PROBLEM STATEMENT: Copy word for word the line containing "Next come Pro100Tyr, Tyr101Phe" together with all lines following it to the end of the listing below, without the pictures.

RAW DATA:
BEGIN
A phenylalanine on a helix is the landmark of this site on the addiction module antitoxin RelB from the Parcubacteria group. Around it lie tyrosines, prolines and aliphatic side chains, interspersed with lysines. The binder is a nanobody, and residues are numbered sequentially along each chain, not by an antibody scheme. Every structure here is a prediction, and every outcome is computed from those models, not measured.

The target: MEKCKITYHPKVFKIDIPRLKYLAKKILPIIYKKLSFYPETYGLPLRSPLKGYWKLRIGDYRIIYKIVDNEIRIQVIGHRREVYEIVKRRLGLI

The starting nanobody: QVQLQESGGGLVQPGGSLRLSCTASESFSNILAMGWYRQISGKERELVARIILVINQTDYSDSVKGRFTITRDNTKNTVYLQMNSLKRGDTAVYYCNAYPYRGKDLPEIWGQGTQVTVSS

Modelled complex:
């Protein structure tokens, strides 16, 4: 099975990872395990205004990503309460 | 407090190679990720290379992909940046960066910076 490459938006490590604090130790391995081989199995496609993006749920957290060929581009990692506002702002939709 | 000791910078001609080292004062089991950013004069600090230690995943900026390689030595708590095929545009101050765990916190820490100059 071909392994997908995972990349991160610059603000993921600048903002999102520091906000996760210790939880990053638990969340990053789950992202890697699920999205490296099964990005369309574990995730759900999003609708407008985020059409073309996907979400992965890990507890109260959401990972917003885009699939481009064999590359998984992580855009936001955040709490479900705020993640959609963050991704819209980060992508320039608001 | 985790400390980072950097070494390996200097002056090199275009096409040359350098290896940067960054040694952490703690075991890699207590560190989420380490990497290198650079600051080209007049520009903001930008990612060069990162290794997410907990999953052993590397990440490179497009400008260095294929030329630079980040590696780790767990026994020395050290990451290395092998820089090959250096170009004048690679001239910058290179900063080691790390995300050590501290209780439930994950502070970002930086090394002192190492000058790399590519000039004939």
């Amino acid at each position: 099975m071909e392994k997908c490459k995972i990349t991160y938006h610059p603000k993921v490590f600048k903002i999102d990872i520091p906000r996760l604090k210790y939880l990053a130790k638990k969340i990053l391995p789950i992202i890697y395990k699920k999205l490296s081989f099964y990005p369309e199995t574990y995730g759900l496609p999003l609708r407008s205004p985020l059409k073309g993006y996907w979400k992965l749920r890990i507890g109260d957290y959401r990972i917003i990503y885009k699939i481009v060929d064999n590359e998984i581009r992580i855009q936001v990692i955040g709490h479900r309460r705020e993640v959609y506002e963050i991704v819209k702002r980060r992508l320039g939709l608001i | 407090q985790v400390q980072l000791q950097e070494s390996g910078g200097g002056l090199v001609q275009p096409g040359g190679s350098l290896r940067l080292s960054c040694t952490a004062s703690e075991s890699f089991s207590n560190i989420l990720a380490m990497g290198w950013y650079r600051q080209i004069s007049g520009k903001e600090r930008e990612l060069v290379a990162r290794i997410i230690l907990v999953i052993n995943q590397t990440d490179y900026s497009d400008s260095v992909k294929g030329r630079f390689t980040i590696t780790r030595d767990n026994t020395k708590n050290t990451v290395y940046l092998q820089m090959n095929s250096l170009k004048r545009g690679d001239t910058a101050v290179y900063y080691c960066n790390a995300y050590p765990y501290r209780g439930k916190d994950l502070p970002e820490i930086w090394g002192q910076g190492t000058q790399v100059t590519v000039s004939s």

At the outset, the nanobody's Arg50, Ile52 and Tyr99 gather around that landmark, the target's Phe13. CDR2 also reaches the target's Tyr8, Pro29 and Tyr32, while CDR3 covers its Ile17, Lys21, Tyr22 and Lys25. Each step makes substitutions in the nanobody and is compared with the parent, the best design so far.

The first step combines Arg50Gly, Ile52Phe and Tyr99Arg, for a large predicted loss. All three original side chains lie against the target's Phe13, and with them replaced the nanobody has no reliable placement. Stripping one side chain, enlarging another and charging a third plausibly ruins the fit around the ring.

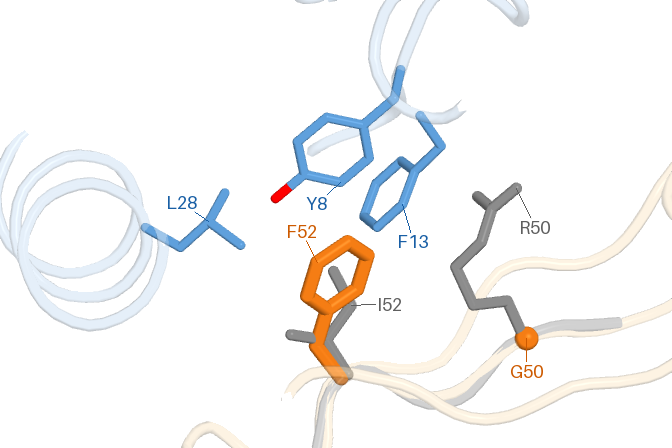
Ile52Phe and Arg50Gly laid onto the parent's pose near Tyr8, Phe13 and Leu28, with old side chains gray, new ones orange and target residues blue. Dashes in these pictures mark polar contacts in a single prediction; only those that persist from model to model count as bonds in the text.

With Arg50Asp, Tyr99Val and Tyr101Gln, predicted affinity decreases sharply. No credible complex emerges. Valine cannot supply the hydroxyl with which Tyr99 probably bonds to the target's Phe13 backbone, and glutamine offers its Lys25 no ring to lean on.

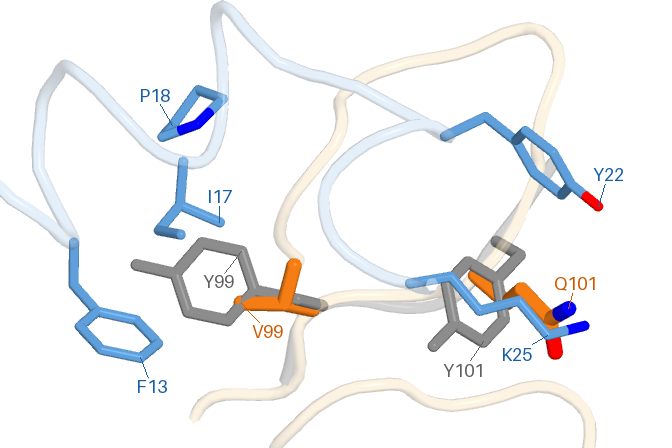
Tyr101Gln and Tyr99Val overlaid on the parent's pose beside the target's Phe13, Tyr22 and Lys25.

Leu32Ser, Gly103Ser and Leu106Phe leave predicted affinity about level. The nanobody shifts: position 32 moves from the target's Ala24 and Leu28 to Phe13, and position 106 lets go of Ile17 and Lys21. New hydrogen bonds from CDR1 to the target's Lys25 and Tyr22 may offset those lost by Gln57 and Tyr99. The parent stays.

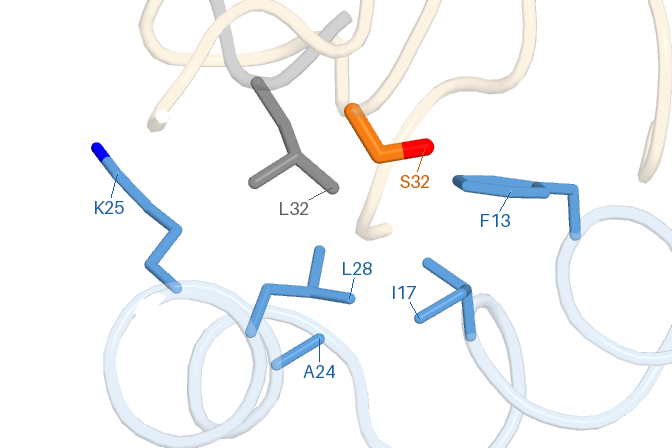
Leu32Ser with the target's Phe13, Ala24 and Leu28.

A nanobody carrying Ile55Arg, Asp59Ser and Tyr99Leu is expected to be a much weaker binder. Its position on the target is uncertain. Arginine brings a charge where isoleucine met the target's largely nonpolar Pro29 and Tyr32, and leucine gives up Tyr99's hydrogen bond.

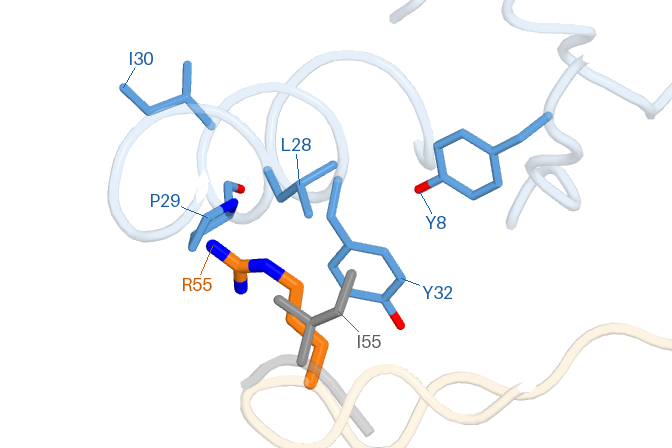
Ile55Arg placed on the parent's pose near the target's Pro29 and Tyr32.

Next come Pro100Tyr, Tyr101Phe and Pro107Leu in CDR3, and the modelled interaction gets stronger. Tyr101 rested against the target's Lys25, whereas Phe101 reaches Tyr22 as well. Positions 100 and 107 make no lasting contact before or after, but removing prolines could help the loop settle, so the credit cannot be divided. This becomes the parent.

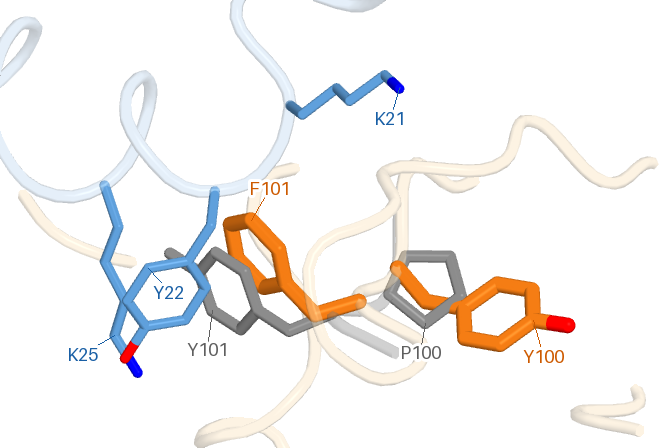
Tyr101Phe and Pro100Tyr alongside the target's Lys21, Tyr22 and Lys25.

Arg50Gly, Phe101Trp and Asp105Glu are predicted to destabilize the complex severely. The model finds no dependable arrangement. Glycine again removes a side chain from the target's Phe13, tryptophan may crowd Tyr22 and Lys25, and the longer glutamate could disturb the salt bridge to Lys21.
END
TASK RESULT:
Next come Pro100Tyr, Tyr101Phe and Pro107Leu in CDR3, and the modelled interaction gets stronger. Tyr101 rested against the target's Lys25, whereas Phe101 reaches Tyr22 as well. Positions 100 and 107 make no lasting contact before or after, but removing prolines could help the loop settle, so the credit cannot be divided. This becomes the parent.

Tyr101Phe and Pro100Tyr alongside the target's Lys21, Tyr22 and Lys25.

Arg50Gly, Phe101Trp and Asp105Glu are predicted to destabilize the complex severely. The model finds no dependable arrangement. Glycine again removes a side chain from the target's Phe13, tryptophan may crowd Tyr22 and Lys25, and the longer glutamate could disturb the salt bridge to Lys21.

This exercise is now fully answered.